I problemi da superare non mancano.

”Soprattutto quelli legati alle strutture e al loro utilizzo. Per esempio, nel nuoto gli spazi acqua li troviamo in orari spesso impossibili, e se questo può essere un problema in assoluto, lo è a maggior ragione per un atleta disabile, che parte svantaggiato anche dal punto di vista della logistica, degli spostamenti. Ma il discorso sarebbe molto più complesso. Girando il mondo coi nostri ragazzi ci rendiamo conto che l’Italia è indietro anni luce rispetto ad altre nazioni sulle tematiche dello sport per disabili. E questo toglie possibilità di esprimere talento”.
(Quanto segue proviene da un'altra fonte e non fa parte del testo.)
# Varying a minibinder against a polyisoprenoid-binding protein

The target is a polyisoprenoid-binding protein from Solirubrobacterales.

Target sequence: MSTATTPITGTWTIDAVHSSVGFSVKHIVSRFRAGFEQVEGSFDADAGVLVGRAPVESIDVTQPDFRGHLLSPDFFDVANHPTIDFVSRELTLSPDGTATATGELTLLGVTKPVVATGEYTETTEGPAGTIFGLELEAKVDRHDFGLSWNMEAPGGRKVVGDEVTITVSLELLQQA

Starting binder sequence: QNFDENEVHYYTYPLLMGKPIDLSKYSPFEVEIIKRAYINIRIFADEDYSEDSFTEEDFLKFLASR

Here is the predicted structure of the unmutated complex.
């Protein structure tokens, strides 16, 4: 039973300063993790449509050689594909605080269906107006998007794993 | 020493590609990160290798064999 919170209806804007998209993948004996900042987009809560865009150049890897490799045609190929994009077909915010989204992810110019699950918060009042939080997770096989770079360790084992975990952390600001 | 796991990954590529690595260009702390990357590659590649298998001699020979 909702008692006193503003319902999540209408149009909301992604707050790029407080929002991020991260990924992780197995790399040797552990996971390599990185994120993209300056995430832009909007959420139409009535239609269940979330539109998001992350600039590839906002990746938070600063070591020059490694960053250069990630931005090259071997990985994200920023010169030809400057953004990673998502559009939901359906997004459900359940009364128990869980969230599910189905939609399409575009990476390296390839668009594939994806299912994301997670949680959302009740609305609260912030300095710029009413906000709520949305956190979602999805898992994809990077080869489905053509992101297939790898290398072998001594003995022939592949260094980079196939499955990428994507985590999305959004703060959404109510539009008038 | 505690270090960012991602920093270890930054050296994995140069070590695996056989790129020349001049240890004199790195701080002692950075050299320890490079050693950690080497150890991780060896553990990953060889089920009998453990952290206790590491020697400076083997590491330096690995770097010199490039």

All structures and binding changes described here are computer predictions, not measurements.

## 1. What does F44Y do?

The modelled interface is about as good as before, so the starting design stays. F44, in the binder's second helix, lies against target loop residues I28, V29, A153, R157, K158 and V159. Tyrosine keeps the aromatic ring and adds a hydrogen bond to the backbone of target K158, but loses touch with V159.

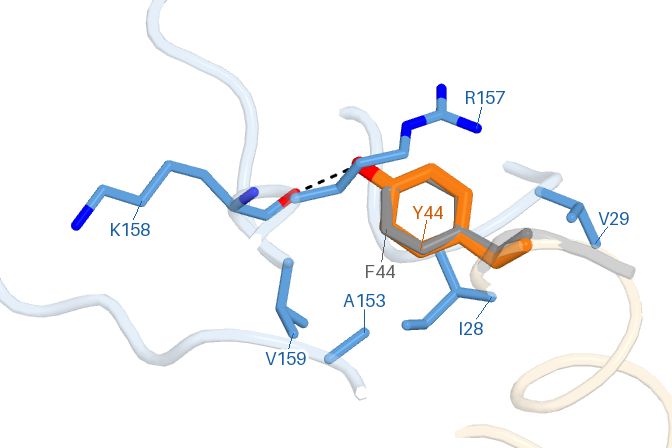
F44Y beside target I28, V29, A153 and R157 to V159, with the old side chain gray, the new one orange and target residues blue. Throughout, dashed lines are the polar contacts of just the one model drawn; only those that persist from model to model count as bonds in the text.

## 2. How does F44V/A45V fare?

Ma negli anni molte cose sono migliorate, e il traino dello sport paralimpico ha portato attenzione e sensibilità intorno a realtà come l’Atletico H. Da questa stagione, sulle maglie della società c’è il logo di Manutencoop Facility Management S.p.A. Non era scontato, perché per scelta aziendale Manutencoop non si occupa di sponsorizzazioni sportive. Una condivisibile eccezione alla regola. E il sodalizio non avrà vita breve.

“Siamo partiti in cinque, adesso
abbiamo ventisei atleti che si dedicano a tre discipline:
tiro a segno, nuoto e tennis”

“Si tratta di un contratto triennale, aria pura per noi. Ci dà la garanzia di poter affrontare con tranquillità il futuro, certamente fino alle Paralimpiadi di Londra. Aver ottenuto questo sostegno non significa che sono più bravo di altri, semmai più fortunato. Ho tenuto legami con amici che oggi hanno deciso di dare una mano alla nostra attività”.

L’altro stimolo lo danno loro. Gli atleti. Il patrimonio dell’Atletico H.

”C’è una foto in cui Diego, Nicolò e Fabian sono insieme. Nei loro sorrisi c’è il senso di quello che facciamo. Sono ragazzi determinati, che credono nella vita e nel modo in cui l’affrontano. Lo sport è un aiuto importante in questo senso. Ai miei atleti dico sempre: hai varcato la nostra porta, da questo momento per noi non sei un disabile, ma semplicemente un atleta”.